The federal government recently pledged $250 million to the Building Safer Communities Fund, meant to “address the underlying conditions that give rise to crime,” but there are still obvious gaps in the social safety net. An Indigenous Canadian is six times more likely to be the victim of homicide and 10 times more likely to be shot by the police; not coincidentally, the Assembly of First Nations argues that federal funding to bring Indigenous homes, schools, and infrastructure up to national standards is falling short by tens of billions of dollars.

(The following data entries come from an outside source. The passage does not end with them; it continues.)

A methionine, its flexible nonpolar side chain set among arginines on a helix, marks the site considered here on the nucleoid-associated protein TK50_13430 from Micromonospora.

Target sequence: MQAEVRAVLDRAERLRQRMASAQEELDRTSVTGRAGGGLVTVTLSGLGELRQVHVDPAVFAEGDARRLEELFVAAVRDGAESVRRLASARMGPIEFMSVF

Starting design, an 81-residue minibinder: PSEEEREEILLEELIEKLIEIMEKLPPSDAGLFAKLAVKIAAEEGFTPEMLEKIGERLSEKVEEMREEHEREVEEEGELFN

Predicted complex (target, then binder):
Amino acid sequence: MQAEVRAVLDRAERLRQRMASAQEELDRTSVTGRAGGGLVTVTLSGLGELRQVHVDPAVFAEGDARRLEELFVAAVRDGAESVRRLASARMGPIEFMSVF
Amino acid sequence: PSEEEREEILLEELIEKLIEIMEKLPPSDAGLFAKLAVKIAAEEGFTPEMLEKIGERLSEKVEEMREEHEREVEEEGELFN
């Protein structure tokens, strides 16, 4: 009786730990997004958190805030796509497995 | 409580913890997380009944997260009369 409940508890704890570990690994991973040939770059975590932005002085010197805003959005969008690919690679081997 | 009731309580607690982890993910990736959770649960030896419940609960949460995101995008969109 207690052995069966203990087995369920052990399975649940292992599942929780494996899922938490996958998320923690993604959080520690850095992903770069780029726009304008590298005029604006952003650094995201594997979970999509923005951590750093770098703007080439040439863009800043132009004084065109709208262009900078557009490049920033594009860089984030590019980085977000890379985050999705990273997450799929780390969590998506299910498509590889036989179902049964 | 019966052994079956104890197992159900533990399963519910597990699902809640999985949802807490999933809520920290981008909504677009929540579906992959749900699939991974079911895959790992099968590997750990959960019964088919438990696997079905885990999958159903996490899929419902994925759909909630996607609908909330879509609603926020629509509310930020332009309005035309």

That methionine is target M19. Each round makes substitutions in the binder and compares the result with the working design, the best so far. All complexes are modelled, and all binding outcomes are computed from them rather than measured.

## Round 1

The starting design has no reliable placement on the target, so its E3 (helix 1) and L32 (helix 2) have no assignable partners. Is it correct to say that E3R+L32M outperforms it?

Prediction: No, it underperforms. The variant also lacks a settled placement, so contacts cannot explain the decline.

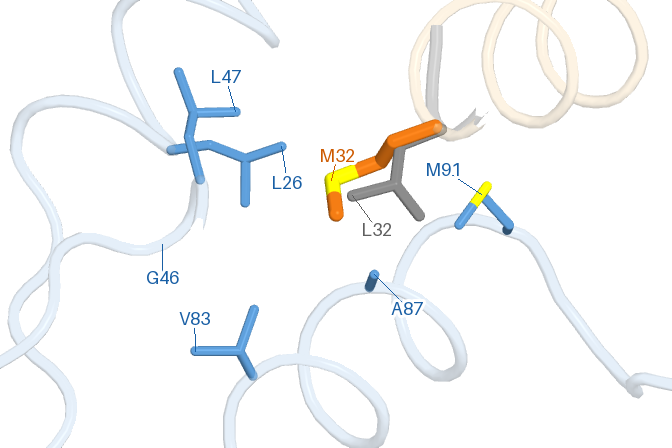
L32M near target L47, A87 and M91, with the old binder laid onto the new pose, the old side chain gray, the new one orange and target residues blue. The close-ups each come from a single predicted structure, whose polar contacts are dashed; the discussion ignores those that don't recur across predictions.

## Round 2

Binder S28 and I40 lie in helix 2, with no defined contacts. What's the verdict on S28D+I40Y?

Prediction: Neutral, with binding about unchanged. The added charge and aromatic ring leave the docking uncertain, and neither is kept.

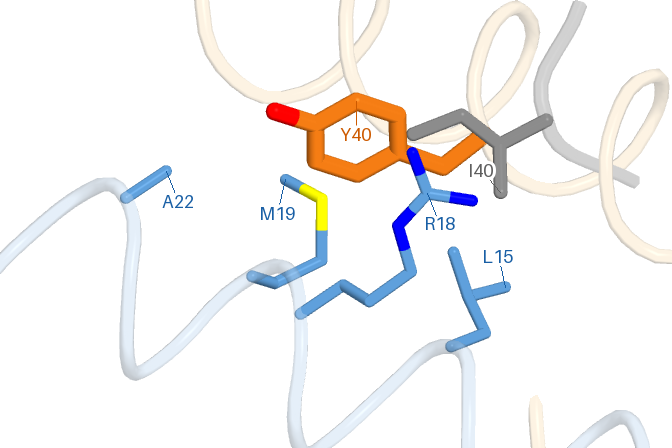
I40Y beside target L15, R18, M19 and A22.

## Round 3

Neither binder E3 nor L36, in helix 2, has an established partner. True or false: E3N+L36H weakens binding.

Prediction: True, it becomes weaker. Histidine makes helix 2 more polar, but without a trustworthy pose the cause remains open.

A government report claims that 80 percent of Canadian firearm deaths are suicides; not coincidentally, a Canadian Mental Health Association survey found that a third of Canadians with mental health concerns failed to find help due to a lack of money or resources, even as a 2021 election pledge to put $4.5 billion towards provincial mental health programs has failed to materialise.
Blaming gun violence on social woes can sound like an easy dodge and, in the United States, it is often exactly that. But that returns us to the trap of viewing Canadian gun control through America’s blood-soaked lens. Our grim irony is that increased funding for police programs will likely be unpopular to Left-leaning voters, while an expansion of social programs will be a tough sell to conservatives forever looking to cut taxes. But a failure to stop gun violence has its own costs, and Canada is spinning its wheels with control methods that have reached their limits.
“I think anyone who says guns don’t kill people is being dishonest,” Dr. Schwartz says. “Firearms are dangerous. They should be regulated like we regulate other dangerous objects. There are reasonable policies that balance the utility of firearms as objects for sport and hunting with the danger they pose. And I think Canada’s system of licensing does a really good job of that because it focuses on assessing whether someone is a danger. At the same time, the idea that if we just got rid of legal guns the problem would go away is a complete fiction. So there are limits to the extent we can use firearms policy as a tool to reduce homicide in Canada. It’s an important tool, and I think we use it effectively. But we’re getting to a major point in diminishing returns.”